• [The problem]:
Reproduce, exactly and in full, the lines from the one with "Round 1 made" through the one with "L100D among target L36, H39, A40, L43, K59, I60" in the data below; drop pictures.

• [Data records]:
--

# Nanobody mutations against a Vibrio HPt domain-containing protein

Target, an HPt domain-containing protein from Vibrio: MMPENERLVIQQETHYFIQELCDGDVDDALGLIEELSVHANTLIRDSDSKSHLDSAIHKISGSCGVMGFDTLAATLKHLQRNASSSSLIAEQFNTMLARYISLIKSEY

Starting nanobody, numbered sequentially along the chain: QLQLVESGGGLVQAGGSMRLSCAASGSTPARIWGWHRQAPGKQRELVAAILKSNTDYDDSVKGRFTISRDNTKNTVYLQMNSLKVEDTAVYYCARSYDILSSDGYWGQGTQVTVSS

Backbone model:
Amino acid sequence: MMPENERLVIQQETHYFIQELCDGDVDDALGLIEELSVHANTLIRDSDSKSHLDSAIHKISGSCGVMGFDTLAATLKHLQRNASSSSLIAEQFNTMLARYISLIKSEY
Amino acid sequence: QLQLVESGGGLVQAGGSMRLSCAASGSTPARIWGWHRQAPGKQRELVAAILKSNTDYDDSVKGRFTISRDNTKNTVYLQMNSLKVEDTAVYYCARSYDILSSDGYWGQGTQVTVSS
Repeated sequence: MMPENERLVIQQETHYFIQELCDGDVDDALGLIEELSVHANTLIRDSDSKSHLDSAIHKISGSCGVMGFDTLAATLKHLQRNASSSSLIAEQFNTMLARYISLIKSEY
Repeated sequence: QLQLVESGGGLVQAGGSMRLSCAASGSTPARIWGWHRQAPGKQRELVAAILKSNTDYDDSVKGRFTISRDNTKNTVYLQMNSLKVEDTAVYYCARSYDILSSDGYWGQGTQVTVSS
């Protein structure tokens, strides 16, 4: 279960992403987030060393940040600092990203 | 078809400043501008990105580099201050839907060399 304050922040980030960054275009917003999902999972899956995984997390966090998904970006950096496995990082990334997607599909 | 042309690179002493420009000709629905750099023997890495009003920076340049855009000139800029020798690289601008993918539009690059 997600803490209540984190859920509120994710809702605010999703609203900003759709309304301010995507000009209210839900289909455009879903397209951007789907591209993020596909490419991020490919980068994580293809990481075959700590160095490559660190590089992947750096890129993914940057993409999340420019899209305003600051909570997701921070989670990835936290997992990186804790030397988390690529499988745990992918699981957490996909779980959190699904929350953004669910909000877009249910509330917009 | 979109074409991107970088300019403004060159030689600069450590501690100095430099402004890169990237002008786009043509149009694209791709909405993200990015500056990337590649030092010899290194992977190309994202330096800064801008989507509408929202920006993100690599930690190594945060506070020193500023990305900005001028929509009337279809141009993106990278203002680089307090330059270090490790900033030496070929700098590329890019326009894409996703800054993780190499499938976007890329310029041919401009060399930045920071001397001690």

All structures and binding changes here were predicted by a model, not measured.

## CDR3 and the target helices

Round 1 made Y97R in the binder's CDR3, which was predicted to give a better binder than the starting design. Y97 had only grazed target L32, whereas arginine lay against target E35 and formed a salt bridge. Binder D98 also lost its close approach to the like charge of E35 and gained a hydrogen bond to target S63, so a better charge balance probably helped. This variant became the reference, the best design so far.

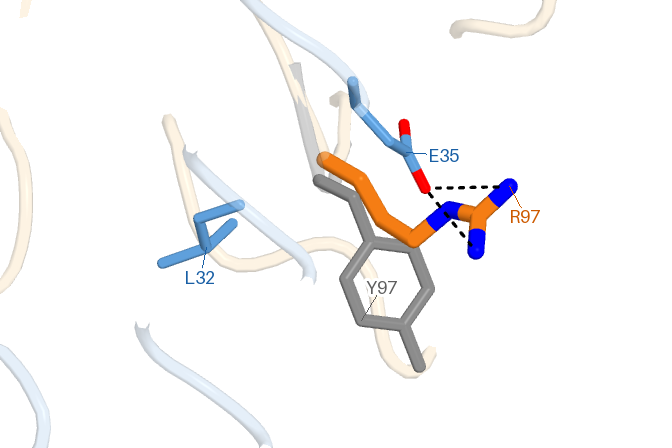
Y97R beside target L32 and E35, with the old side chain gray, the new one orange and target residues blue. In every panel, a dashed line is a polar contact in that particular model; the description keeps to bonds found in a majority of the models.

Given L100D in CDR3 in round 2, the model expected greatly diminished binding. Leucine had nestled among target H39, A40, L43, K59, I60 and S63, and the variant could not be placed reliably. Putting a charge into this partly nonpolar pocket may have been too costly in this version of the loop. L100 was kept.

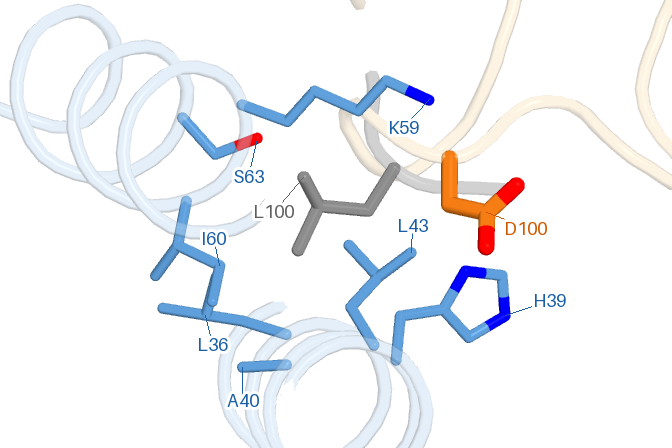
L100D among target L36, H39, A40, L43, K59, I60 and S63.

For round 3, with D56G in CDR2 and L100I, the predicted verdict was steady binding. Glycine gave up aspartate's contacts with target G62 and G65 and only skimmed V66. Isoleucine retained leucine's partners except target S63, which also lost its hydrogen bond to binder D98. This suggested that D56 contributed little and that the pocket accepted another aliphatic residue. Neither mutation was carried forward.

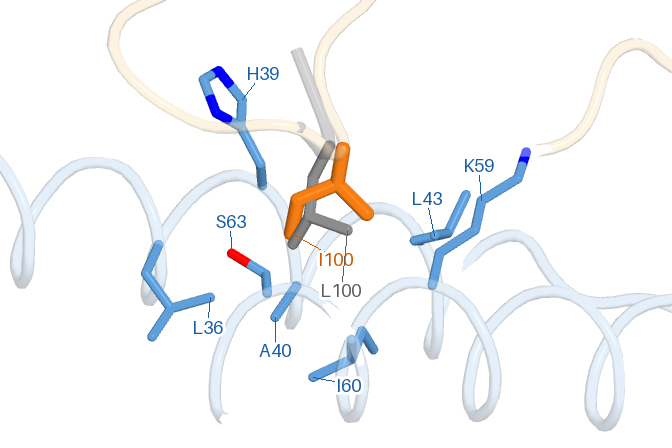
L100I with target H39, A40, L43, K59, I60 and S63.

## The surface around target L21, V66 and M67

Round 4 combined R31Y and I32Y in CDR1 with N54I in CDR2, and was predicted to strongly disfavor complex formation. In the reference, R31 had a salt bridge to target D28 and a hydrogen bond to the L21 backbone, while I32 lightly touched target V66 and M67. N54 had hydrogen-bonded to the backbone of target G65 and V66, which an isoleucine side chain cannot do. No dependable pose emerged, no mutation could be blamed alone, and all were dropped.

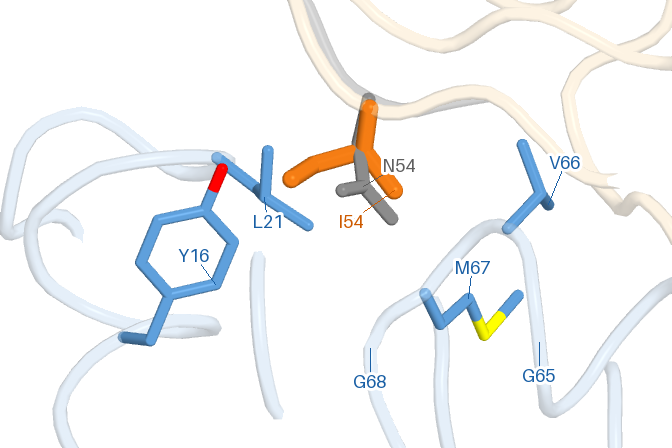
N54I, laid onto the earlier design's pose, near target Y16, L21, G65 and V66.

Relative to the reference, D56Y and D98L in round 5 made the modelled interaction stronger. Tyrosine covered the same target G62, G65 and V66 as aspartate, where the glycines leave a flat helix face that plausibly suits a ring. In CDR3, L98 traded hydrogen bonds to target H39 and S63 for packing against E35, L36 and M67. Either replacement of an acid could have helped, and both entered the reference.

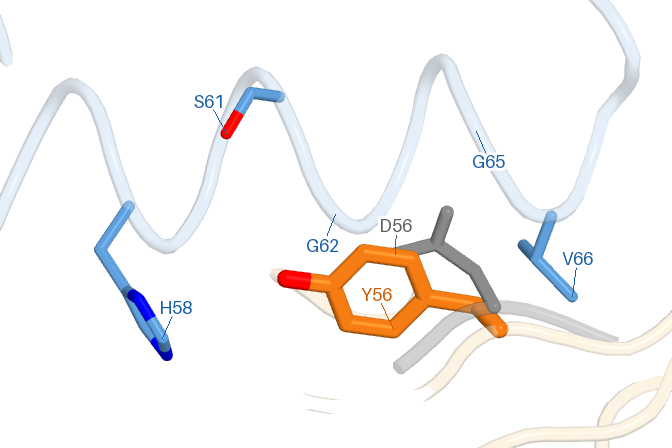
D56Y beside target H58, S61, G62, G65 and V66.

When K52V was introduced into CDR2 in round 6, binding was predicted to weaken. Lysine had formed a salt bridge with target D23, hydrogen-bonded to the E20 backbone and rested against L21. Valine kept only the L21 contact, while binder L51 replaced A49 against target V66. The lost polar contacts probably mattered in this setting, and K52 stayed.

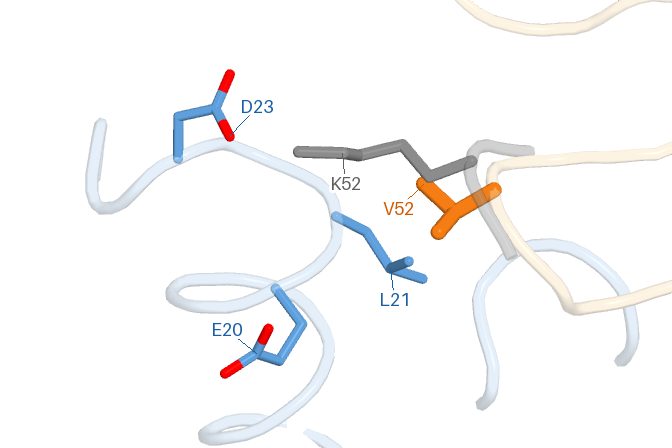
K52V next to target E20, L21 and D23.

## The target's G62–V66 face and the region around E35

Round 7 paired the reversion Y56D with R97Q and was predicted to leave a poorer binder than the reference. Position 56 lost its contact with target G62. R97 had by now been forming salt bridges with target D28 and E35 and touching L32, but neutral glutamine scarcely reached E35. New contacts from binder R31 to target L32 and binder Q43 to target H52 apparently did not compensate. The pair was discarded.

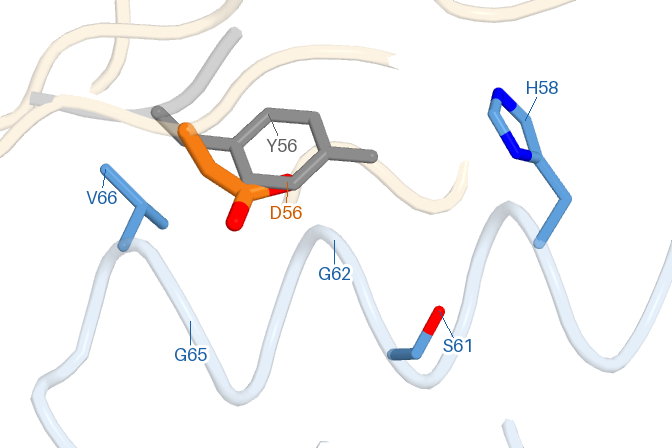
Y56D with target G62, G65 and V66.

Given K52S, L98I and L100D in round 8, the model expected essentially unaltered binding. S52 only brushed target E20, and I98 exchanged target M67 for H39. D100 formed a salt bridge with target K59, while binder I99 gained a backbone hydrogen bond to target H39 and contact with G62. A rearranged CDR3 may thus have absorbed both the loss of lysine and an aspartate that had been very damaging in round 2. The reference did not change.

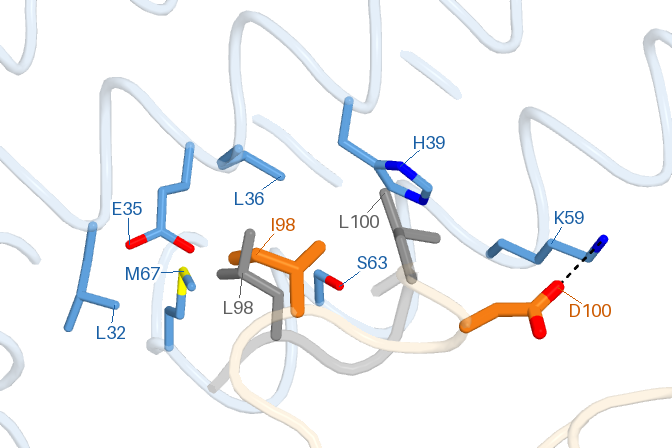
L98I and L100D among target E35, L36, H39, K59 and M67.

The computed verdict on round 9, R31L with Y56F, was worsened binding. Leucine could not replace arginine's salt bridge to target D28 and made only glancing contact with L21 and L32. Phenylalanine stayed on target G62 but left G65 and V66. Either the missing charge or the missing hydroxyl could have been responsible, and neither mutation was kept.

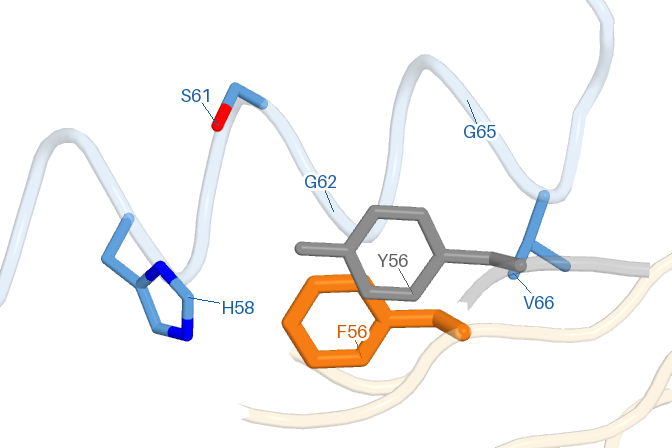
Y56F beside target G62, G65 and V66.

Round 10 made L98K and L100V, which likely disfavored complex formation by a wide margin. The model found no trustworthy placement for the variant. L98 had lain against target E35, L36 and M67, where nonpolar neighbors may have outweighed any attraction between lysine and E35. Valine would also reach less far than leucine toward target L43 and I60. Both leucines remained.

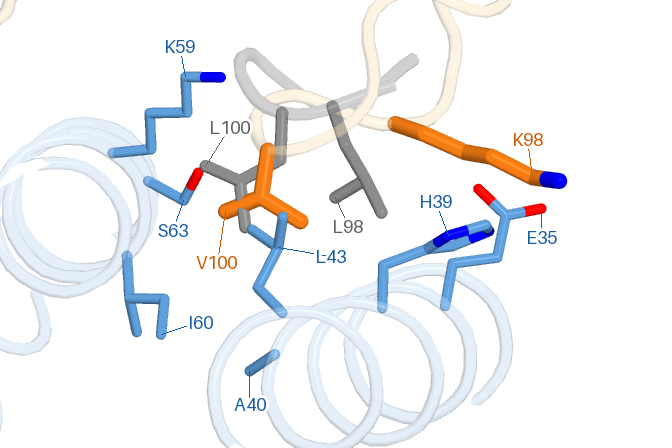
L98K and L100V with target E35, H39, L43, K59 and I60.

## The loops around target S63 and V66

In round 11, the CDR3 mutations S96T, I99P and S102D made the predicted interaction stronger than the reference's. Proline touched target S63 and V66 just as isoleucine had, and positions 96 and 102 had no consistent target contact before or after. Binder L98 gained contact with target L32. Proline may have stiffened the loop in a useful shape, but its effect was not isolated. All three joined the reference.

--

• [Solution for this problem]:
Round 1 made Y97R in the binder's CDR3, which was predicted to give a better binder than the starting design. Y97 had only grazed target L32, whereas arginine lay against target E35 and formed a salt bridge. Binder D98 also lost its close approach to the like charge of E35 and gained a hydrogen bond to target S63, so a better charge balance probably helped. This variant became the reference, the best design so far.

Y97R beside target L32 and E35, with the old side chain gray, the new one orange and target residues blue. In every panel, a dashed line is a polar contact in that particular model; the description keeps to bonds found in a majority of the models.

Given L100D in CDR3 in round 2, the model expected greatly diminished binding. Leucine had nestled among target H39, A40, L43, K59, I60 and S63, and the variant could not be placed reliably. Putting a charge into this partly nonpolar pocket may have been too costly in this version of the loop. L100 was kept.

L100D among target L36, H39, A40, L43, K59, I60 and S63.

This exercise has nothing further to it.